Work request ▸
From the entries that follow, copy each line containing the word "bridge".

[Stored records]
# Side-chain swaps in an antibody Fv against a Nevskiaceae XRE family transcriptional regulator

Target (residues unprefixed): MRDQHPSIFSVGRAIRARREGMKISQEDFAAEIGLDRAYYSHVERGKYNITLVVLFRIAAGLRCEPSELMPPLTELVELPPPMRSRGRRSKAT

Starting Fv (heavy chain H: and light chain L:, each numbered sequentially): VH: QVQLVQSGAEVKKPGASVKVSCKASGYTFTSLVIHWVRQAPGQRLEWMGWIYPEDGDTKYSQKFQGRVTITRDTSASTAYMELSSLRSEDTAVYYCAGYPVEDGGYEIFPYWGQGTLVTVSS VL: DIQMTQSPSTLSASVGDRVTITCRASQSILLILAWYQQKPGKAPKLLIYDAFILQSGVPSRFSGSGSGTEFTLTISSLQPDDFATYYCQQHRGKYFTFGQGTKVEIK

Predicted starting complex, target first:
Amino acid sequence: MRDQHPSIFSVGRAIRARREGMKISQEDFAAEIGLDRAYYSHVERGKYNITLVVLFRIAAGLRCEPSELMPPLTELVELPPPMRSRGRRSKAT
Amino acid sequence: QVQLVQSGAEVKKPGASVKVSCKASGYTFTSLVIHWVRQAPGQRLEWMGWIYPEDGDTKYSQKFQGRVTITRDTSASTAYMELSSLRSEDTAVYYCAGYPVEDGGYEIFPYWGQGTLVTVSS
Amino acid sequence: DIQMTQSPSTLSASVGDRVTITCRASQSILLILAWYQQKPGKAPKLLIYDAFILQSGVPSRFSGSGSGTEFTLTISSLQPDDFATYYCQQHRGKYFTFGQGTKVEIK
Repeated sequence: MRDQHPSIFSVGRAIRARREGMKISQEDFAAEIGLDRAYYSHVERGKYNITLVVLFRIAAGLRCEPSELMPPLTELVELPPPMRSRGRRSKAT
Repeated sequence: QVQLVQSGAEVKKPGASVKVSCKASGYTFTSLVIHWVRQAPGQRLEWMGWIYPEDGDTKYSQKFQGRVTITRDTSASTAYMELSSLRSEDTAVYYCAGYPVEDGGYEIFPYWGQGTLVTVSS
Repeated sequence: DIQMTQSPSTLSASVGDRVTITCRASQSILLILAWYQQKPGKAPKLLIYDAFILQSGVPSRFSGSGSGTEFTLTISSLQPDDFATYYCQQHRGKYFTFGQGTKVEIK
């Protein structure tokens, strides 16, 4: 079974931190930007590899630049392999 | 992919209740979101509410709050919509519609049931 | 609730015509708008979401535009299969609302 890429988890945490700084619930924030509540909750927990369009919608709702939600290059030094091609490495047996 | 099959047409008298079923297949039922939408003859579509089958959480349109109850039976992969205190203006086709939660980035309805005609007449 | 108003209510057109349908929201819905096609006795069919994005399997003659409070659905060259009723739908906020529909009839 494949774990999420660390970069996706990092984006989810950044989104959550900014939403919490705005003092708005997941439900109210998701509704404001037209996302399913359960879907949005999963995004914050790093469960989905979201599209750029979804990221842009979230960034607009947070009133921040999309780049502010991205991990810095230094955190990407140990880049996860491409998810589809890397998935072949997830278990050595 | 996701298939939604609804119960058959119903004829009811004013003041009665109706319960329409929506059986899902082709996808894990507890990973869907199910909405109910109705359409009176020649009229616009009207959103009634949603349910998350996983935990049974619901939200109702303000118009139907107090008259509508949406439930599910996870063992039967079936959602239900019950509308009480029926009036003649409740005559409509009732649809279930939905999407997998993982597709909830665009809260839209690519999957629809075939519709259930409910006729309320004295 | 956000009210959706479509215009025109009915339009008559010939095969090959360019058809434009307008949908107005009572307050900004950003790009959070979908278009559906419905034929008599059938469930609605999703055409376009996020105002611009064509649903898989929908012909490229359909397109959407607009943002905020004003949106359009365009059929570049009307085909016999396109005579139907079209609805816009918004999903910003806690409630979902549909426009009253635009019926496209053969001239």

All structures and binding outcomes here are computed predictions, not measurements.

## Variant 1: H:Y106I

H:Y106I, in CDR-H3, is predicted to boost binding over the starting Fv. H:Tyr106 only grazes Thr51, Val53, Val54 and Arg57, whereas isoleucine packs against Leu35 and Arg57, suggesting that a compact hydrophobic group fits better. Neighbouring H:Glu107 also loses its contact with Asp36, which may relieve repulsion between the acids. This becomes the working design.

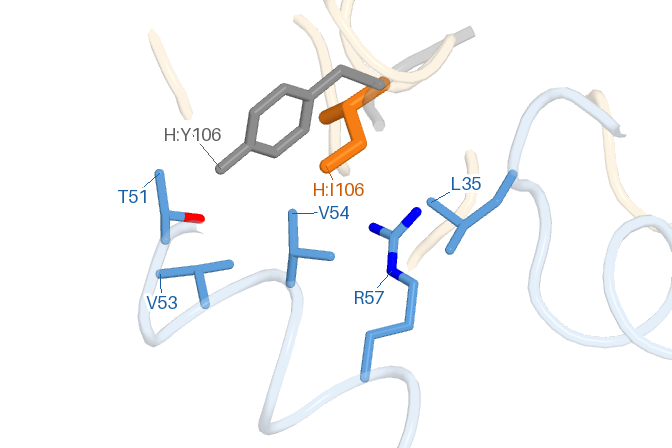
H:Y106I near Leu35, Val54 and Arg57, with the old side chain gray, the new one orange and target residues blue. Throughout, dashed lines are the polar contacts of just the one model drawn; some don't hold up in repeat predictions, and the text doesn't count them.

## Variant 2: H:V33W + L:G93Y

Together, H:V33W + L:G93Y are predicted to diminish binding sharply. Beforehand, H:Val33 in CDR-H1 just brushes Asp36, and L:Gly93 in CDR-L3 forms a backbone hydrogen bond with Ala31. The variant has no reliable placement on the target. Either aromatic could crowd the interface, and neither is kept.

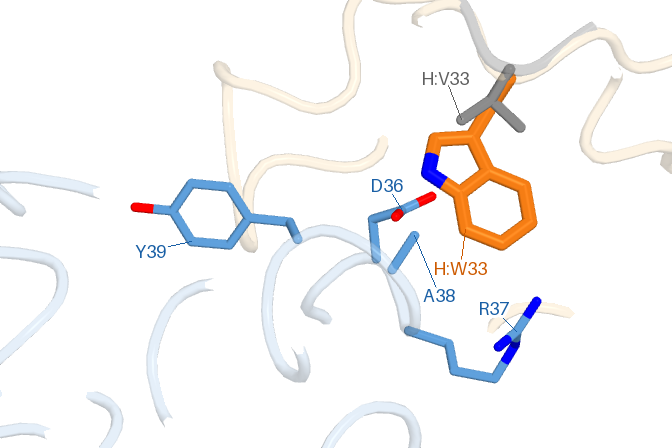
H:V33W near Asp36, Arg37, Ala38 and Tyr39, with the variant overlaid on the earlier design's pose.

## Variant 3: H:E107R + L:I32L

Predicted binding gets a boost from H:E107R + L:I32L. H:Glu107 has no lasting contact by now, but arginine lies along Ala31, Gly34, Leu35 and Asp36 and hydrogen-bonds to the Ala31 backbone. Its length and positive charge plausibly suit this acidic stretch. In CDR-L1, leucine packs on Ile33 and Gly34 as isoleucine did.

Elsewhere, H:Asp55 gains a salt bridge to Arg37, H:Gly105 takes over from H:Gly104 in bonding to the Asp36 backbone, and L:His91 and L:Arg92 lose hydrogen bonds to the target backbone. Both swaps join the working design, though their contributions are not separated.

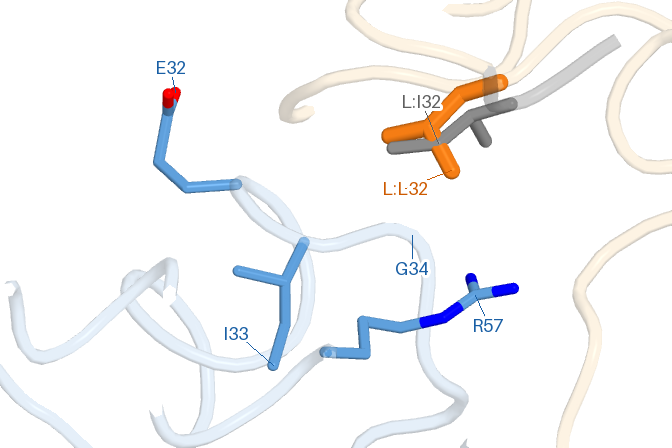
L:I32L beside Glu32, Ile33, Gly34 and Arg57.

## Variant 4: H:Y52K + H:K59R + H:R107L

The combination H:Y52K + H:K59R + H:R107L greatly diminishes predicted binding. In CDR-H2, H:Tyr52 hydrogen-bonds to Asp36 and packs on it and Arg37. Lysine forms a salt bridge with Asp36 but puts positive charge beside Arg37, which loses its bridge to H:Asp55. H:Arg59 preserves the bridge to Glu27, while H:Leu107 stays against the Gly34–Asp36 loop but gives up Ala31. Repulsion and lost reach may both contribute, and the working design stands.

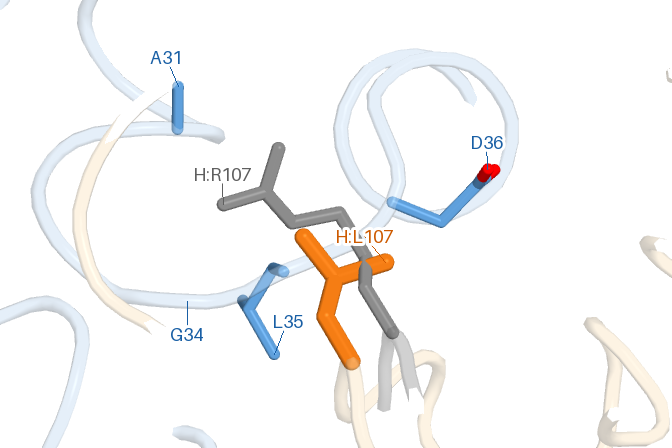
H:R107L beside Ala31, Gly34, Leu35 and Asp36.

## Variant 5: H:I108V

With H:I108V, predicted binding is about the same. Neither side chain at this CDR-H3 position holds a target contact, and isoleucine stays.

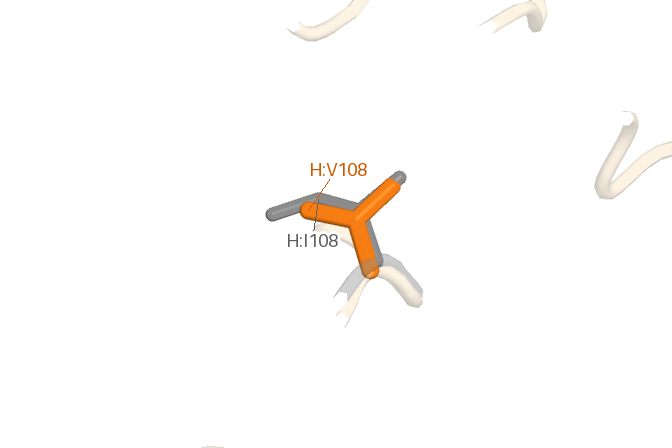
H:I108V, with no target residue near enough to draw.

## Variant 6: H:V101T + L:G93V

Your solution ▸
Elsewhere, H:Asp55 gains a salt bridge to Arg37, H:Gly105 takes over from H:Gly104 in bonding to the Asp36 backbone, and L:His91 and L:Arg92 lose hydrogen bonds to the target backbone. Both swaps join the working design, though their contributions are not separated.
The combination H:Y52K + H:K59R + H:R107L greatly diminishes predicted binding. In CDR-H2, H:Tyr52 hydrogen-bonds to Asp36 and packs on it and Arg37. Lysine forms a salt bridge with Asp36 but puts positive charge beside Arg37, which loses its bridge to H:Asp55. H:Arg59 preserves the bridge to Glu27, while H:Leu107 stays against the Gly34–Asp36 loop but gives up Ala31. Repulsion and lost reach may both contribute, and the working design stands.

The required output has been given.